Associate Professor Sum Chee Fang took home the National Outstanding Clinician Award. PHOTO: KHOO TECK PUAT HOSPITAL

Prof Sum has over three decades of experience as a physician and endocrinologist. He helped set up the National Healthcare Group's (NHG) diabetes registry that proved to be a valuable databank in helping to monitor and improve diabetes management within NHG.

A pioneer in setting up the diabetes centre in Alexandra Hospital in 2001, Prof Sum also initiated the Advanced Practice Nurse Programme at the diabetes centre in KTPH, which allowed these nurses to prescribe diabetes medications for patients under clinician supervision.

"I think what often occupies my mind is how best to care for patients in terms of how best to manage the medical problems of individual patients; and from my perspective as a doctor looking after people with diabetes, how best to organise the care around them," Prof Sum said to The Straits Times.

"I am ever grateful to the outstanding team members I work with in Admiralty Medical Centre as well as colleagues in KTPH and other healthcare institutions. This award recognises their great contributions."

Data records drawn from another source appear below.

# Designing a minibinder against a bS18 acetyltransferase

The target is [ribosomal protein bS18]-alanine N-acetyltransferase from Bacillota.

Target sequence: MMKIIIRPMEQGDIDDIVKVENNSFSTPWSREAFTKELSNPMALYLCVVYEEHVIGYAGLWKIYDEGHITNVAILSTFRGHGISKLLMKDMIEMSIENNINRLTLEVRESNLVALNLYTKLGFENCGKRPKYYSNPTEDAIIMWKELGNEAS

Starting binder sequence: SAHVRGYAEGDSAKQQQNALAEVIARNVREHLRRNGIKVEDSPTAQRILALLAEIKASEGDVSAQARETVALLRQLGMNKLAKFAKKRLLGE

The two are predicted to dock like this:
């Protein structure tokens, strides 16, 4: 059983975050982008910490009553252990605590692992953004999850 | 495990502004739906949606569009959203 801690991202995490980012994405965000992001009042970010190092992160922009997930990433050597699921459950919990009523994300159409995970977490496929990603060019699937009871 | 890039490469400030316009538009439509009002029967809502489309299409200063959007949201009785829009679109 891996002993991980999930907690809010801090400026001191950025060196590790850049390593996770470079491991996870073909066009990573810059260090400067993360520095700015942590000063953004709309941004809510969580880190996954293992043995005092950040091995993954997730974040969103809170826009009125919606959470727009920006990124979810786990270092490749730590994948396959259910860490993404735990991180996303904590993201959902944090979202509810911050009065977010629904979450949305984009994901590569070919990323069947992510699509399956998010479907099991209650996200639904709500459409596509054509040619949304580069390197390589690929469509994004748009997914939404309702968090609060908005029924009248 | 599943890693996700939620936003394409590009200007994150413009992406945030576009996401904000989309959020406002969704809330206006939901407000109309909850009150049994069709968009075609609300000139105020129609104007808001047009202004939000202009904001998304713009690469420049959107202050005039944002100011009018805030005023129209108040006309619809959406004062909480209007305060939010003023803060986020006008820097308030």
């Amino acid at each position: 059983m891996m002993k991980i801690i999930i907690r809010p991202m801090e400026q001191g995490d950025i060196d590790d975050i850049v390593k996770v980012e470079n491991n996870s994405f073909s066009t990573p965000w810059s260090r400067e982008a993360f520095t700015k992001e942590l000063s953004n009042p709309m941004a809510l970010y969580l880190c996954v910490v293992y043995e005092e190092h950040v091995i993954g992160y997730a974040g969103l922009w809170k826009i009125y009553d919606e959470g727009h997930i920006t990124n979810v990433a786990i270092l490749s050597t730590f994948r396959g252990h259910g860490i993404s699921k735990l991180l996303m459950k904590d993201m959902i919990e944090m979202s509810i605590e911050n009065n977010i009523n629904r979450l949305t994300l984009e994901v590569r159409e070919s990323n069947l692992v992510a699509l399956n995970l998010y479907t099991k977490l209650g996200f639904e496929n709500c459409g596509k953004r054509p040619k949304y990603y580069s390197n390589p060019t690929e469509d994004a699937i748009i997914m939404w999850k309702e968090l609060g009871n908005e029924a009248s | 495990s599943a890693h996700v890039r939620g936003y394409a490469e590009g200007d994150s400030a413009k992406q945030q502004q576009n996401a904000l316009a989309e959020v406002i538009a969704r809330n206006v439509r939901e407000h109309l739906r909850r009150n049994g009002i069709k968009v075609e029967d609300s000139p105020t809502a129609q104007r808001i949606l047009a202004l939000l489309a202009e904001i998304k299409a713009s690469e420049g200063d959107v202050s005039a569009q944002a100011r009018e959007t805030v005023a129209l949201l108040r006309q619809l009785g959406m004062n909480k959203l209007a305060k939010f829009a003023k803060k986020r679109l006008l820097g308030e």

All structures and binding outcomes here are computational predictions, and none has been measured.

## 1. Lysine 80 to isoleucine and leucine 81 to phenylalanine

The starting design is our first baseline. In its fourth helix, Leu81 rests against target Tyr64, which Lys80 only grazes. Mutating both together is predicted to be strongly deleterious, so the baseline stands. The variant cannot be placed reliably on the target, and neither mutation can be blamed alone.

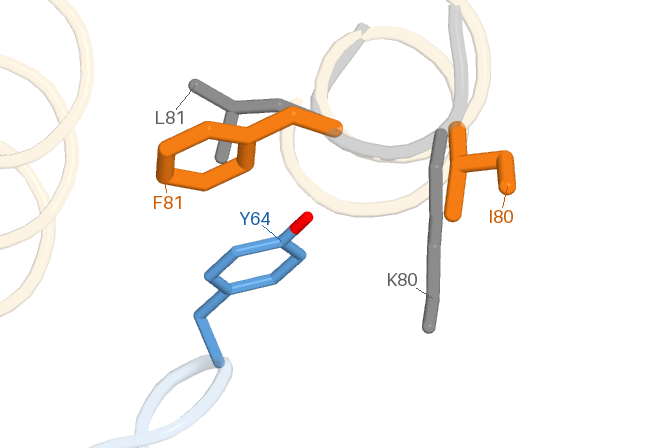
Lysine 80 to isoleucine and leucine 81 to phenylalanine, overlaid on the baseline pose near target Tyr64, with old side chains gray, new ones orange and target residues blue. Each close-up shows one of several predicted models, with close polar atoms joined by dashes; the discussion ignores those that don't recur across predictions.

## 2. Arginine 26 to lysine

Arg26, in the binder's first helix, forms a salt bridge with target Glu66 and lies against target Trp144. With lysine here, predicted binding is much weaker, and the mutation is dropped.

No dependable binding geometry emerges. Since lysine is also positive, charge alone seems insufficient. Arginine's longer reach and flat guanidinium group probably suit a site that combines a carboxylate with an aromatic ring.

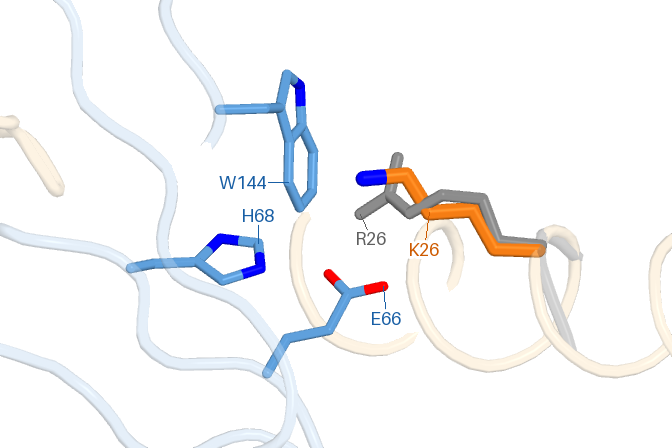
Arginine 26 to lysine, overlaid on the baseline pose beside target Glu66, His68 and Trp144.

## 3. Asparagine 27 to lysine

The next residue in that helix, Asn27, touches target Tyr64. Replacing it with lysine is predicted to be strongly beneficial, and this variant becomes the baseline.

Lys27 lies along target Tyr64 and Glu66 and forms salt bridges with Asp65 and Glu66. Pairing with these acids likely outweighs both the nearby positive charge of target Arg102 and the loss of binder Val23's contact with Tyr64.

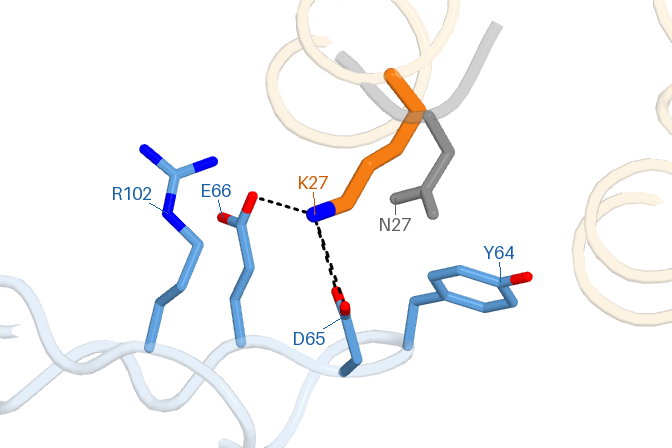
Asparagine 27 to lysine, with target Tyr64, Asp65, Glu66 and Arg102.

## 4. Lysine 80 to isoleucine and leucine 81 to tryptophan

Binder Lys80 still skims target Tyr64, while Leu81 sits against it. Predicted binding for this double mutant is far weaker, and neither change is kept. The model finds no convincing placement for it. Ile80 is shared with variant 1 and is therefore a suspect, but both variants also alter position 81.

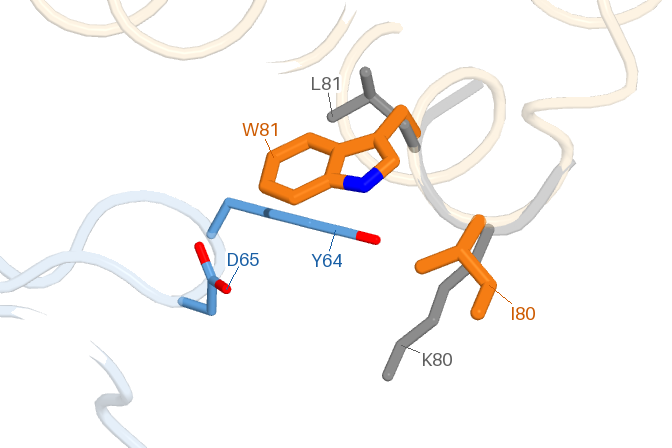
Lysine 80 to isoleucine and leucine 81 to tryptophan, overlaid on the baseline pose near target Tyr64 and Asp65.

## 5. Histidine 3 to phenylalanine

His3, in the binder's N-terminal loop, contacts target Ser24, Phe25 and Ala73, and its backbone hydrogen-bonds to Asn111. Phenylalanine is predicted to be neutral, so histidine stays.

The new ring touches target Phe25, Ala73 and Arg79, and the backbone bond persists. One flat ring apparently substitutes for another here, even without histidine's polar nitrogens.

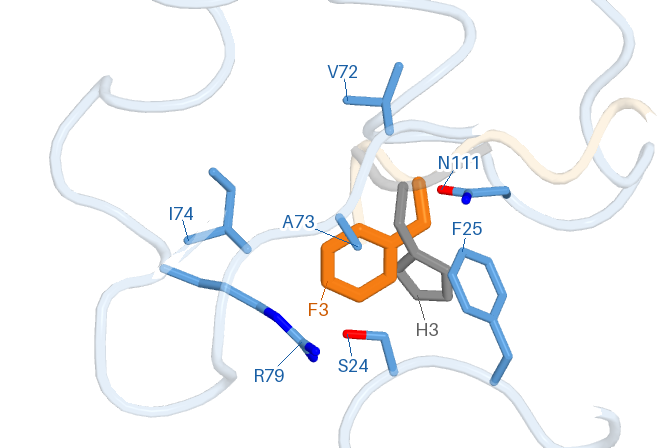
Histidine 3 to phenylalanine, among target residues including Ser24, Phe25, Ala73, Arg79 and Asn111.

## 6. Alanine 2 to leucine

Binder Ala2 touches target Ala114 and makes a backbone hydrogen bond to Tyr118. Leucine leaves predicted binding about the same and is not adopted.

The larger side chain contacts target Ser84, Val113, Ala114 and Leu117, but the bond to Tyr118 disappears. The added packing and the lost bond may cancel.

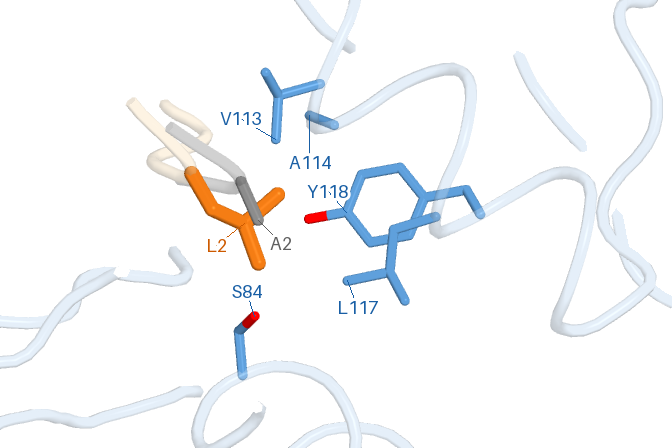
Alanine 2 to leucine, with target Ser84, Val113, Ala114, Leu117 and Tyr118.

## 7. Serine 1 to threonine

The NHG also clinched another award, with Associate Professor Nicholas Chew winning the National Outstanding Clinician Educator Award. Prof Chew, who is the group chief education officer at NHG, played a pivotal role in establishing the NHG residency programme in 2009.

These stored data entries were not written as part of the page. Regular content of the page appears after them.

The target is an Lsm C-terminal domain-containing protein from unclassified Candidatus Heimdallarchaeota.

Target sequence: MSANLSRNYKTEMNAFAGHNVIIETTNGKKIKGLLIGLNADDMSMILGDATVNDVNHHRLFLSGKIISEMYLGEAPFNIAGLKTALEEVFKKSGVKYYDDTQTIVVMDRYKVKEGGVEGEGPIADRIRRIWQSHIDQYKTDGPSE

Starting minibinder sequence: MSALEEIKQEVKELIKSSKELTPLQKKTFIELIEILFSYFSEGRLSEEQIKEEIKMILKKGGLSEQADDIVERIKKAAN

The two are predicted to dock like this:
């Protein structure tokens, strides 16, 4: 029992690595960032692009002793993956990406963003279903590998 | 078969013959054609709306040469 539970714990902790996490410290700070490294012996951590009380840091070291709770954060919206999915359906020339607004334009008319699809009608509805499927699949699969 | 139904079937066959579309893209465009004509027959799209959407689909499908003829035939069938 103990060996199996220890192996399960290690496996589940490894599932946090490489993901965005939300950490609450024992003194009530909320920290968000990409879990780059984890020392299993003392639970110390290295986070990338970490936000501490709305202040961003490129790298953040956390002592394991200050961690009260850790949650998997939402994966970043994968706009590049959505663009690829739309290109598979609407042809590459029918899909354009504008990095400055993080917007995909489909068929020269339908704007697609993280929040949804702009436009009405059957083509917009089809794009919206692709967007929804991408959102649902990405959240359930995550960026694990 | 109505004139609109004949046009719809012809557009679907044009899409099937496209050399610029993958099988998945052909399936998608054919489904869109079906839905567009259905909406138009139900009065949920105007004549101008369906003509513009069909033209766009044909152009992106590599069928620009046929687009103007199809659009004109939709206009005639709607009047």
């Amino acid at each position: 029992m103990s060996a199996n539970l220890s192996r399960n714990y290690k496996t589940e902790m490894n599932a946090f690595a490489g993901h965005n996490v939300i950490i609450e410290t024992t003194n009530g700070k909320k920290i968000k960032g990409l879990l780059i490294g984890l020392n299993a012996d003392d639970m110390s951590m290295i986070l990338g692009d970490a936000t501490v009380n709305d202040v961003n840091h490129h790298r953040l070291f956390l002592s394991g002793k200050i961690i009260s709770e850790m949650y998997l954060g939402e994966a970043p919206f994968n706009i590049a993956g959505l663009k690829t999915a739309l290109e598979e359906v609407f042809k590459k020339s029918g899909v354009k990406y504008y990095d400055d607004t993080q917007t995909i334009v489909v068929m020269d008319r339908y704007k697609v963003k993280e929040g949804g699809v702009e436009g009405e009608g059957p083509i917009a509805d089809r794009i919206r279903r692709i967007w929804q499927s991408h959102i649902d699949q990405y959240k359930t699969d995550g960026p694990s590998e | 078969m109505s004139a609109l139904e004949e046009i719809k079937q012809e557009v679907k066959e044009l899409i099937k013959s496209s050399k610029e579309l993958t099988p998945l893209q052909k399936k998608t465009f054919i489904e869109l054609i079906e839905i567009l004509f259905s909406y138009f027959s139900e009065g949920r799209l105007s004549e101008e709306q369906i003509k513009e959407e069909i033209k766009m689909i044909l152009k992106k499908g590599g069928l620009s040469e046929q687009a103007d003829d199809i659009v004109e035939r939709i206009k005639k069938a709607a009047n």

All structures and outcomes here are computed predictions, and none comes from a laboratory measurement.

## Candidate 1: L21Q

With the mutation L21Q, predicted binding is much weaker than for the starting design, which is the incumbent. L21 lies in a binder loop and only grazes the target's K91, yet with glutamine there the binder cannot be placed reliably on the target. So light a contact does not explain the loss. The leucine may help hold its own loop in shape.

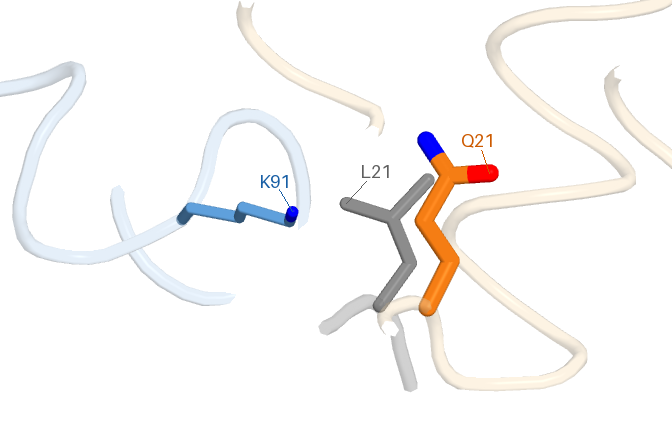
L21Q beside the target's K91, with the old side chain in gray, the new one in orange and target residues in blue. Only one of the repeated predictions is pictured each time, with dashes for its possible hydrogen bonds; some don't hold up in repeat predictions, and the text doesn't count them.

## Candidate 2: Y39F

He was also instrumental in the development of a new training model for Postgraduate Year 1 medical students with the Accreditation Council for Graduate Medical Education-International in 2010.

"I am humbled to receive this award. It does not recognise my work alone, but also acknowledges the contributions of my mentors, colleagues and fellow educators in the vital role of educating the next generation of healthcare professionals," Prof Chew said.

"Being able to grow a team of faculty and administrators dedicated to help our students and residents receive quality learning and training experience has been a memorable part of my journey so far. But what I am most proud of is seeing our students and residents grow and develop to become colleagues with whom I now manage patients with, and even seek advice from," he added.

Other winners are Dr Chow Mun Hong from SingHealth Polyclinics, who won the National Outstanding Clinical Quality Champion Award, and a team from KK Women's and Children's Hospital who won the National Clinical Excellence Team Award for their contributions in establishing a national donor human milk bank programme to benefit premature and critically-ill babies in Singapore.